AboutEducatorPacific Music Festival
A Happy Set of Circumstances
The Birth of the Pacific Music Festival
by Atsushi Kobayashi
A saying often repeated in the tea ceremony teaches us that each human encounter is a once-in-a-lifetime experience and, as such, it should be revered. In January 1989, having worked 25 years with the Asatsu advertising agency, I became involved in a special kind of sales activity. Maestro Leonard Bernstein, who was to conduct the London Symphony Orchestra in Japan, was working on a plan to have the Orchestra perform in China. For this he needed a sponsor.
I was overjoyed at the news I got in February from Nomura Securities, a new client for my agency, telling me we'd received the approval of Nomura to sponsor the China tour.
In March, I went to New York to meet with the people I would be working with on this project.
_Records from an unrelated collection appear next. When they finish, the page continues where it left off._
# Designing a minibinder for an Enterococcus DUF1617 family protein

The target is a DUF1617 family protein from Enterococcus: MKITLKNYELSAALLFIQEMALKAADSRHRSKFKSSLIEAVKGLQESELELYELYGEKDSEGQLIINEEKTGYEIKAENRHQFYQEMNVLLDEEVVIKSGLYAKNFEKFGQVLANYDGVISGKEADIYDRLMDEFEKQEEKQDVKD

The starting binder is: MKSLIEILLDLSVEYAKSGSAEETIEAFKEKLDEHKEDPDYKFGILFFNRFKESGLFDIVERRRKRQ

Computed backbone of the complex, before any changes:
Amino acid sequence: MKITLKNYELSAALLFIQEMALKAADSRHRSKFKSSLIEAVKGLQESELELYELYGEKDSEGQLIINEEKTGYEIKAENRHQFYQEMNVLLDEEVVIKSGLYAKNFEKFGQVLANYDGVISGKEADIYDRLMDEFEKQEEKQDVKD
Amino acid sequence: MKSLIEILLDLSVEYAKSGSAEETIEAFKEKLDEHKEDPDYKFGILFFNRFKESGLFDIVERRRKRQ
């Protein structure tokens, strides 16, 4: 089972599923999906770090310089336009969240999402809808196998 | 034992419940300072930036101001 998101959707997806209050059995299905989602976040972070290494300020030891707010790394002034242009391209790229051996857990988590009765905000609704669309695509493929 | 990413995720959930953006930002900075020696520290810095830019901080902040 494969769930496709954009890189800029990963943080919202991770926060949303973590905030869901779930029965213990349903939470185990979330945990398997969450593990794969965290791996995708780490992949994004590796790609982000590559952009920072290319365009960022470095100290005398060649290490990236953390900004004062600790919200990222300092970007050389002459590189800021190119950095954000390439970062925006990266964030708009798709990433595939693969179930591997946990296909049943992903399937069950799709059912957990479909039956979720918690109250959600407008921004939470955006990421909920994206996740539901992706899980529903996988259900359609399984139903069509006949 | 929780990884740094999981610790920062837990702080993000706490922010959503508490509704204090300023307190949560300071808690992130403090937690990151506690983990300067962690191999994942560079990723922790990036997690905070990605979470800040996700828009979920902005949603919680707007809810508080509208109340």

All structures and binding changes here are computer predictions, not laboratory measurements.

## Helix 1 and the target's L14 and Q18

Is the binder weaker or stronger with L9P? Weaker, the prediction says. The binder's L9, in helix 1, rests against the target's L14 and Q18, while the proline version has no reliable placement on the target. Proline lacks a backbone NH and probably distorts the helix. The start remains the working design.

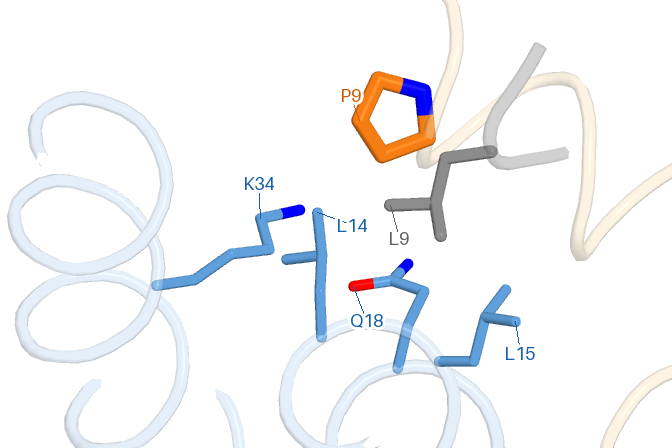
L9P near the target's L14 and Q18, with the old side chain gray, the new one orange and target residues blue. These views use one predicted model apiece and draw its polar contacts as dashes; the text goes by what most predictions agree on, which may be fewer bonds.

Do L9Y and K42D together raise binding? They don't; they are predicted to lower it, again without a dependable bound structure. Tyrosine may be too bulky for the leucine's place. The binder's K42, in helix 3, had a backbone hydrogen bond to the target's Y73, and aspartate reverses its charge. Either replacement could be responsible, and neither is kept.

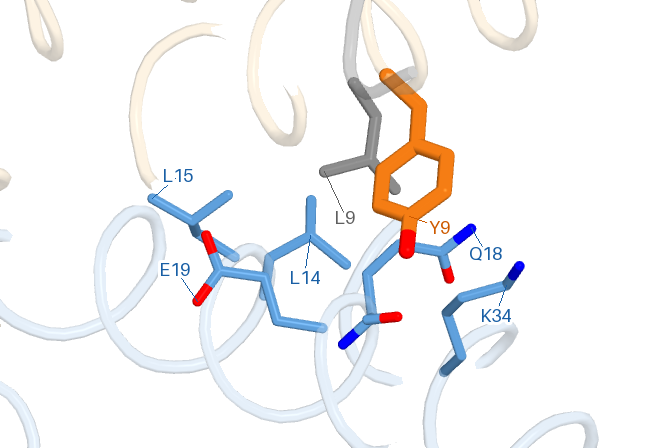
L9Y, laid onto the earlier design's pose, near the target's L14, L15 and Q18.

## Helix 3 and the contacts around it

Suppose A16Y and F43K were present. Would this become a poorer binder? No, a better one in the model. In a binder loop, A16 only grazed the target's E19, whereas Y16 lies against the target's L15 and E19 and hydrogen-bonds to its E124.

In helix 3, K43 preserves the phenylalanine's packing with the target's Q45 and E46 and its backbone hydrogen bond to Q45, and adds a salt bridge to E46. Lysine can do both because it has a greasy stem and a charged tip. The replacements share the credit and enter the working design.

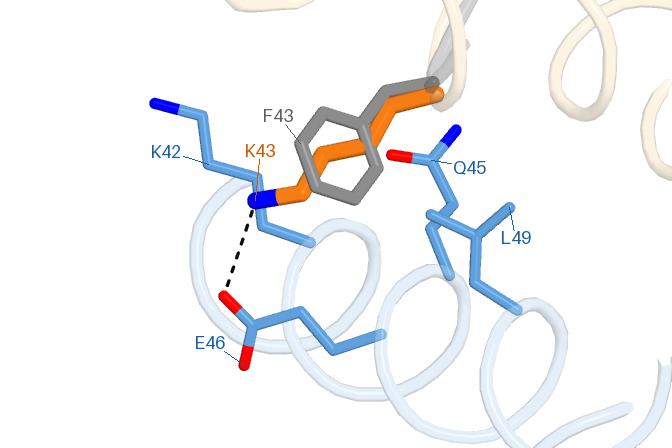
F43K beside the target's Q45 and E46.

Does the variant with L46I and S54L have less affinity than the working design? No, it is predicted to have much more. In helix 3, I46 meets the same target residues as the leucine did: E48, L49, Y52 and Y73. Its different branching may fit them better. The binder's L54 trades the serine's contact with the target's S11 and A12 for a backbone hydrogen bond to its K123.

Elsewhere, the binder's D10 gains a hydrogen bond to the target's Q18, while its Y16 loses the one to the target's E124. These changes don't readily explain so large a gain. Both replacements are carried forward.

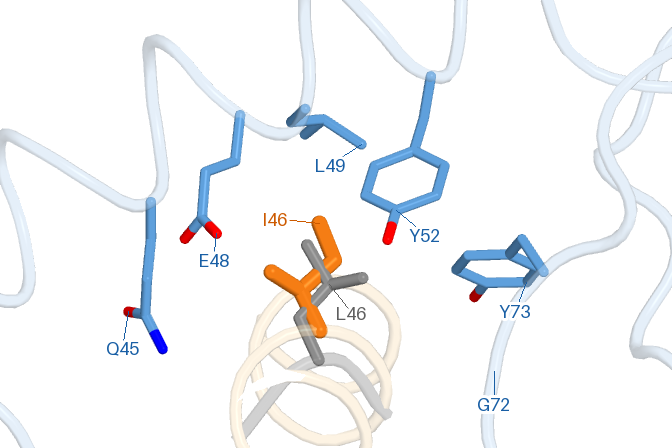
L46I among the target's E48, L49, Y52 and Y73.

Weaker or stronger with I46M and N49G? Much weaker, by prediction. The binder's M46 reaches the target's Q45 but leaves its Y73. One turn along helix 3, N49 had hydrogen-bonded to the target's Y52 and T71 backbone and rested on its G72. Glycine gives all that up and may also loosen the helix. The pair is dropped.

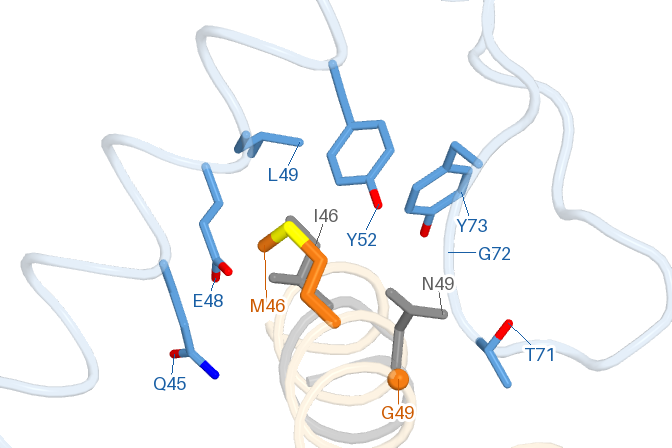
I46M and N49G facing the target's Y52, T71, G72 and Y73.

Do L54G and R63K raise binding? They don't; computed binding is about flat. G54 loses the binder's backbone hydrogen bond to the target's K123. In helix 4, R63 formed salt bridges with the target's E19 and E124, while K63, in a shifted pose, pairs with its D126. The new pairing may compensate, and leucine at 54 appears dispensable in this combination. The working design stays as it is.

It was there I met Mr. Harry Kraut for the first time. With his beard, heavy smoking and confident manner, Harry was an imposing figure indeed.
Then, in June, came the events in Tiananmen Square in Beijing. After an emergency meeting in Rome, we agreed that the type of events planned for China would have to be switched to Japan. It was this twist of fate which led to the birth of the Pacific Music Festival.
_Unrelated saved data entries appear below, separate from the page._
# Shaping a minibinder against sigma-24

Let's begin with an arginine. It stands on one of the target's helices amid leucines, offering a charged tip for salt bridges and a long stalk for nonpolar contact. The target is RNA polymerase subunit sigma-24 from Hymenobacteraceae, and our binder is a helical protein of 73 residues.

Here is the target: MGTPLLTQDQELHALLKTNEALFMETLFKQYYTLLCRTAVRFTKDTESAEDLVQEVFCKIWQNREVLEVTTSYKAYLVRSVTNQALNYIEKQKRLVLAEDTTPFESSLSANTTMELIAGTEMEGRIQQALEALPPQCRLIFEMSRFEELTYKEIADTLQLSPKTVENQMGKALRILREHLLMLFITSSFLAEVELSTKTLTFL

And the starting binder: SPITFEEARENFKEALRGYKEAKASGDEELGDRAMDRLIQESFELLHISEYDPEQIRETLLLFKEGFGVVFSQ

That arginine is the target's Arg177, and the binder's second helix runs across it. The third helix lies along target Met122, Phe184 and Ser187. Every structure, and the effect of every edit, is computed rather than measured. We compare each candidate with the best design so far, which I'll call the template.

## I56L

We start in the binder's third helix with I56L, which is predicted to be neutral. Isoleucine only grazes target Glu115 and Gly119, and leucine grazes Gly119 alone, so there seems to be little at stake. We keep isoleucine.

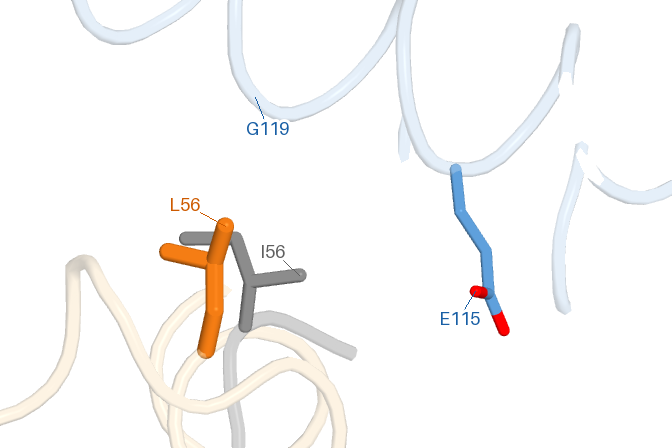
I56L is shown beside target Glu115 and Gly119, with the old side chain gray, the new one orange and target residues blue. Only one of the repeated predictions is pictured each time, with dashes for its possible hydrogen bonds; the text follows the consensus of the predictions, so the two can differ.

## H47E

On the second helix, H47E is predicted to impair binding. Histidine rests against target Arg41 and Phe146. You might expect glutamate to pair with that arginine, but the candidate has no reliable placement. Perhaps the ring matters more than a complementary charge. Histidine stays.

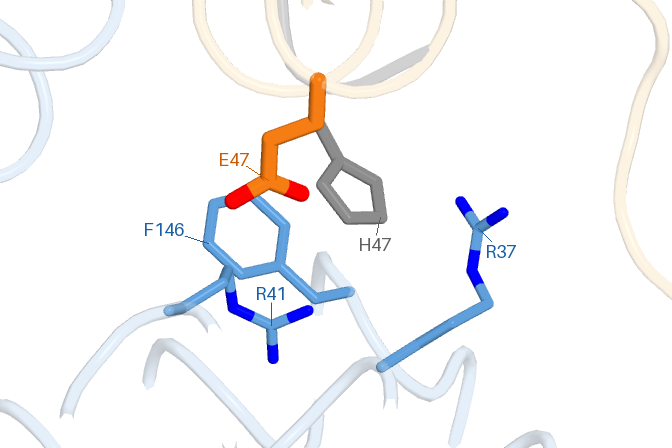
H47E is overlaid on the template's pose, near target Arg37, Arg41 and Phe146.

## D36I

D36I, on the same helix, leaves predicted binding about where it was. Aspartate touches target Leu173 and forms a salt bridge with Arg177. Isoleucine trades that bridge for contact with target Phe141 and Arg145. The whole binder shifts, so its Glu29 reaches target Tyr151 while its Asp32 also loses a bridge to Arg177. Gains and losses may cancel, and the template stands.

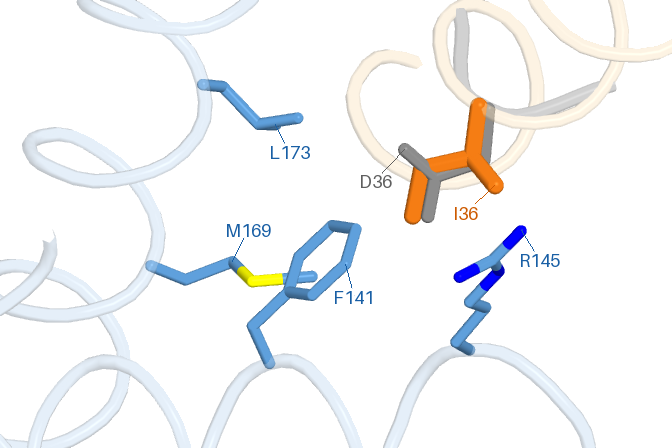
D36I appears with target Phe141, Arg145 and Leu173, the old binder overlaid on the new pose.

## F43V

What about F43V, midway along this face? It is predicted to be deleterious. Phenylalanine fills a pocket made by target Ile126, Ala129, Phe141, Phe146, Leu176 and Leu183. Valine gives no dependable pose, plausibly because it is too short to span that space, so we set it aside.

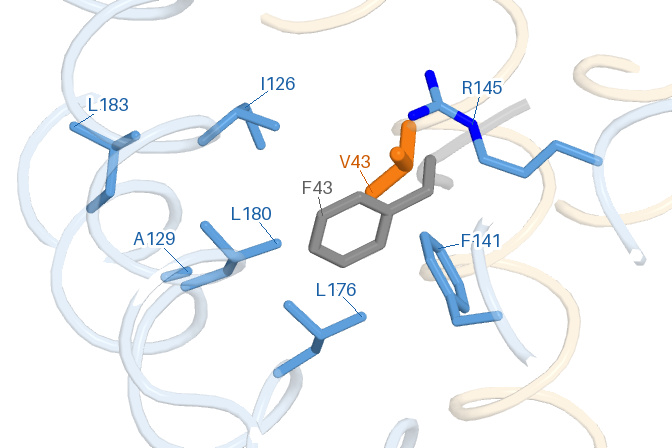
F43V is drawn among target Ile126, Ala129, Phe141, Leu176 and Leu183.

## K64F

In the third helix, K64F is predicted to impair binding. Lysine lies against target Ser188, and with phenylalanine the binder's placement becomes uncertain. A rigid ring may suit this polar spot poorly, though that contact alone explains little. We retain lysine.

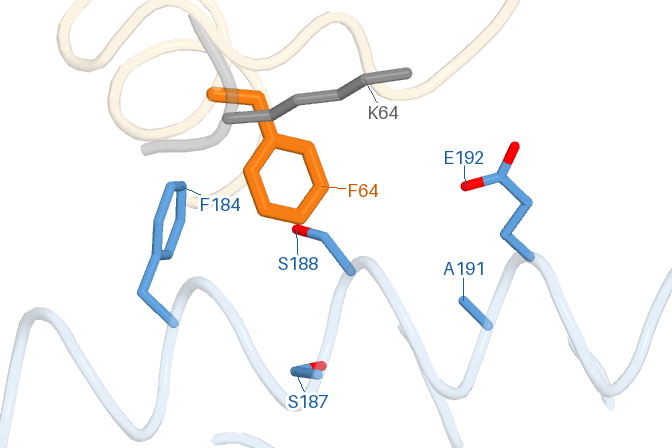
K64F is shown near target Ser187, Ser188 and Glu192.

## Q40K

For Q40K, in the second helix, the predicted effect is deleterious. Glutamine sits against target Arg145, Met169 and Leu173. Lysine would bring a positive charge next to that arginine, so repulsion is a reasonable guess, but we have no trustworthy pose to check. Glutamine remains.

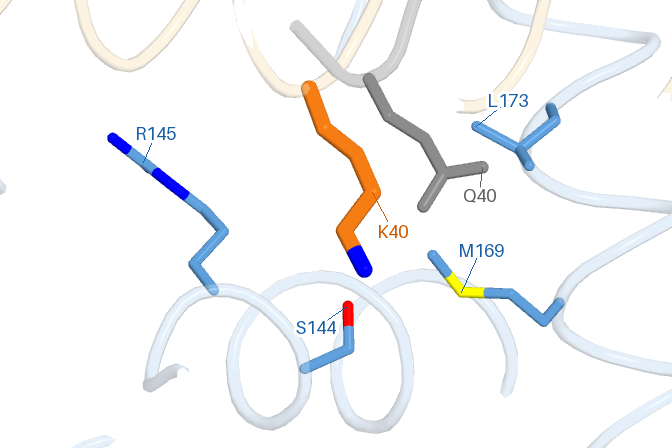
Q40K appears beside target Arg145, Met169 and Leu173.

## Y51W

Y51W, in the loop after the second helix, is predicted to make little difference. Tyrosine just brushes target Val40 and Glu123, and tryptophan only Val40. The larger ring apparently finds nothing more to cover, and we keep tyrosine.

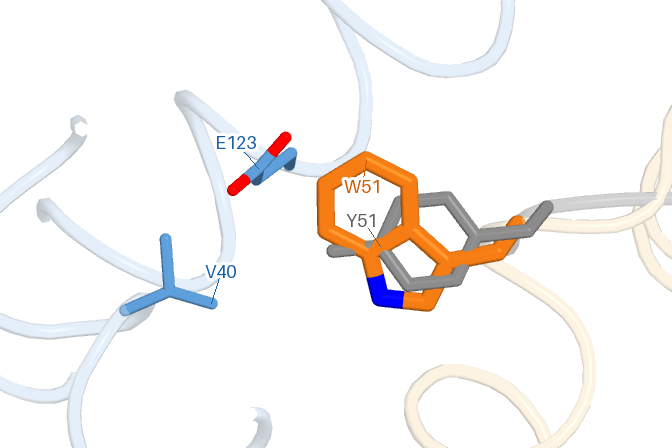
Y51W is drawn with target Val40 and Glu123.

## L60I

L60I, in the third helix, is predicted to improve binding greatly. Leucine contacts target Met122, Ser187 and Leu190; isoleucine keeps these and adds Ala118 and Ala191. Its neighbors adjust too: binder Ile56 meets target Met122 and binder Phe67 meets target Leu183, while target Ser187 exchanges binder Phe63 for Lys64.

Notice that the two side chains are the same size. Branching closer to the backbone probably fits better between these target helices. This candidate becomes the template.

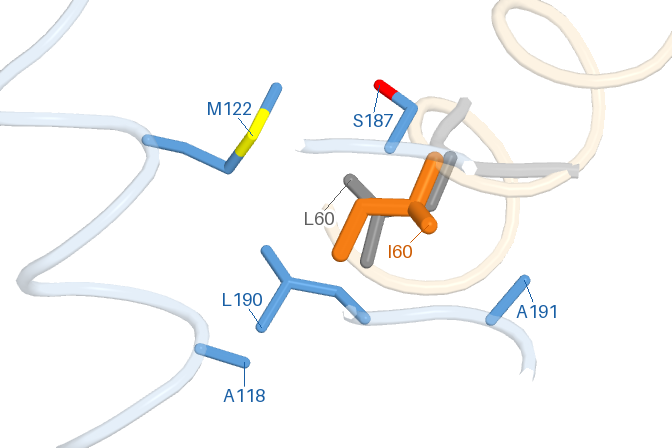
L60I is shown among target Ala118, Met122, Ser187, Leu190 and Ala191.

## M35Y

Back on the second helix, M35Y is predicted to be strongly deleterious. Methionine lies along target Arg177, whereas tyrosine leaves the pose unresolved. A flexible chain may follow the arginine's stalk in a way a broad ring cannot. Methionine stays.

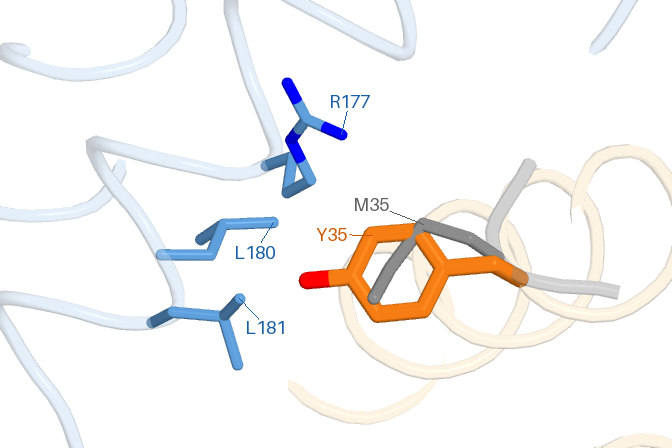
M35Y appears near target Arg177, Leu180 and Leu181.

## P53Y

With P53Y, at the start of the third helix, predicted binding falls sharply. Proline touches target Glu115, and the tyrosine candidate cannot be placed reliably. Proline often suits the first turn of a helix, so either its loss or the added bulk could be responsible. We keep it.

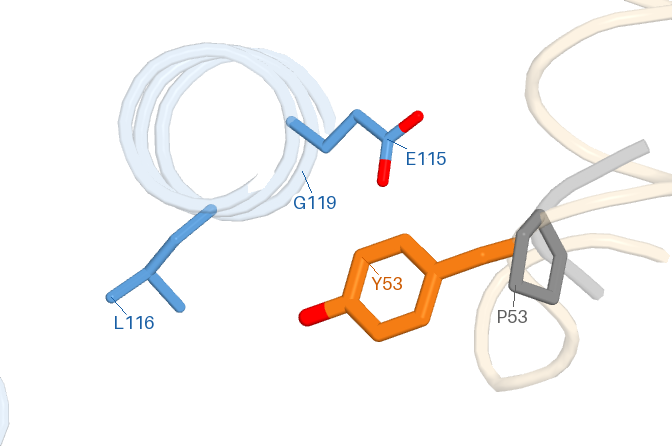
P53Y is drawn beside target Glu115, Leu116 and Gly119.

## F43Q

To prepare the Pacific Music Festival, I went to Tanglewood, in Massachusetts, to attend the music festival there. Observing how that event was organized enabled me to understand Maestro Bernstein's concept of what the PMF should be.
In October, I returned to New York; in November, to London; then to Japan's northern city of Sapporo. I was very aware that the pattern of my life had suddenly changed.
December 6, 1989 was a day I shall never forget, as that was the date Leonard Bernstein announced to the world from London that the first Pacific Music Festival would be held in Sapporo in 1990. On this day the PMF was officially born.
As a result, I was like a fallen leaf riding the crest of a great wave. A whole new world had opened up for me, due, of course, to the involvement of Maestro Bernstein, whose own world had such vast horizons. I will always treasure my brief encounter with him, and I shall never forget his words, "Loving people and loving music are the same thing."